Public Protector Busisiwe Mkhwebane plans to approach the Supreme Court of Appeal after she was ordered to pay a portion of the costs that the SA Reserve Bank incurred in a court case related to the Bankorp-CIEX matter.
"She plans to petition the Supreme Court of Appeal because she believes it could arrive at a different conclusion," her office's spokesperson Oupa Segalwe told Fin24 in a WhatsApp message on Thursday afternoon.
He said she has not yet decided on a date to approach the court.
On Wednesday the North Gauteng High Court dismissed Mkhwebane's application for leave to appeal a previous judgment that she personally pay 15% of the costs incurred by the central bank.
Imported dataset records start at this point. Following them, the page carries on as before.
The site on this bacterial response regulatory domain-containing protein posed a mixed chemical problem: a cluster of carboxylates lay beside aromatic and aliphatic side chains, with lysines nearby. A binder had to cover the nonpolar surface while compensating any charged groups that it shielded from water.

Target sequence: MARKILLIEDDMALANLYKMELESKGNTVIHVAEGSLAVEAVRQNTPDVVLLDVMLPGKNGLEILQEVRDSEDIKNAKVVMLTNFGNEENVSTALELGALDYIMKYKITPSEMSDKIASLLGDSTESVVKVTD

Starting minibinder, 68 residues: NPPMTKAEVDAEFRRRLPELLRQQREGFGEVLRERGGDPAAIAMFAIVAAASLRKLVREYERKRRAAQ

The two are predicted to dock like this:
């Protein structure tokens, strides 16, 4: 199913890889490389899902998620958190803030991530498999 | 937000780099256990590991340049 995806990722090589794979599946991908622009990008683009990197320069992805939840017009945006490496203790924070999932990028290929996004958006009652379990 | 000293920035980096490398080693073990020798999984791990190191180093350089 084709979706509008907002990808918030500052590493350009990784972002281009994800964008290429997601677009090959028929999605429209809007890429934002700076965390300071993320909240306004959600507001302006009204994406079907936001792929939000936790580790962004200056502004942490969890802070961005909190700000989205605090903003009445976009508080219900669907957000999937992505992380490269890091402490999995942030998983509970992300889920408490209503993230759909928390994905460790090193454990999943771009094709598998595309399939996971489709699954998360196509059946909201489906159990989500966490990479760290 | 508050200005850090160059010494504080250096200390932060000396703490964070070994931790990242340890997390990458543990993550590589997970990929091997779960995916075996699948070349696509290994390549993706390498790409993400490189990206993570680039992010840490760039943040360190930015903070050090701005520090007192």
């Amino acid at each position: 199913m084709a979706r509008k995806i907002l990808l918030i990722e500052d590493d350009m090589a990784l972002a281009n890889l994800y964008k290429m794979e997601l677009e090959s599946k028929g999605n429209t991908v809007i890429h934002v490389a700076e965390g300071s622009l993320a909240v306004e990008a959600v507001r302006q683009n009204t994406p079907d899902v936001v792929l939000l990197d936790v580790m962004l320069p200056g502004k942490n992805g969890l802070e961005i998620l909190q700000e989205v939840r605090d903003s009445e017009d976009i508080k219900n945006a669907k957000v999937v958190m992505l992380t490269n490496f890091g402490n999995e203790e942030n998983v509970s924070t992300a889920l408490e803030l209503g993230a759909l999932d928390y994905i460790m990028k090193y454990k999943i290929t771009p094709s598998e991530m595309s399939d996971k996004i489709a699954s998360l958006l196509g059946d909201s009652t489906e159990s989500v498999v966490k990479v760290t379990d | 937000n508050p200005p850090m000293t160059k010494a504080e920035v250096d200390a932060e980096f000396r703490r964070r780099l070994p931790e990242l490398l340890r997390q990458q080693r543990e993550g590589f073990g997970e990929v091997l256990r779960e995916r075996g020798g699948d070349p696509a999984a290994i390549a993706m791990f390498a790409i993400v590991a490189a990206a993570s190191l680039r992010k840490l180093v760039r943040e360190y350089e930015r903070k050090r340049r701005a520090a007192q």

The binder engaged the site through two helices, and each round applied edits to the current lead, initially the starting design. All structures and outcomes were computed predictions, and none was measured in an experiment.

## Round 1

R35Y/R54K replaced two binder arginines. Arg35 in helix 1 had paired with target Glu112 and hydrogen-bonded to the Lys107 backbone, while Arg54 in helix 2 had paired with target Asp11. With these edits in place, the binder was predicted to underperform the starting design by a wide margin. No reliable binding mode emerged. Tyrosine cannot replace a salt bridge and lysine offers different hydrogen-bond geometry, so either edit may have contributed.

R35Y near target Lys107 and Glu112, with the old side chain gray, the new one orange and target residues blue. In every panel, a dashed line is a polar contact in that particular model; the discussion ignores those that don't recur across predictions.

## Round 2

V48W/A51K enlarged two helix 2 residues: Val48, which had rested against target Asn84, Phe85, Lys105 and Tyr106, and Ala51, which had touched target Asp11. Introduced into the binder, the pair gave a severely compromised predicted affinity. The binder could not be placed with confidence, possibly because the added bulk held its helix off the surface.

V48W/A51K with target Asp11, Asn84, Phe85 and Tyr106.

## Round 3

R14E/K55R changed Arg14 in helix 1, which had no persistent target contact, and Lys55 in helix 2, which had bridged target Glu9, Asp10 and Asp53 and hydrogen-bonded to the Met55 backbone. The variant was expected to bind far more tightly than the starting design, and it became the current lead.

The court case related to a report Mkhwebane released in June 2017, in which she called for ABSA to repay R1.125bn for what she said was a "lifeboat" provided to Bankorp by the South African Reserve Bank during the apartheid era.
Both the Reserve Bank and ABSA filed applications to have a court review the report and set it aside, saying the Public Protector did not have her facts straight.
In February the North Gauteng High Court ruled that Mkhwebane must pay the money to the central bank in her personal capacity. At the time the court also ordered that her Bankorp-CIEX report, in which she ordered ABSA to pay R1.125bn, be set aside.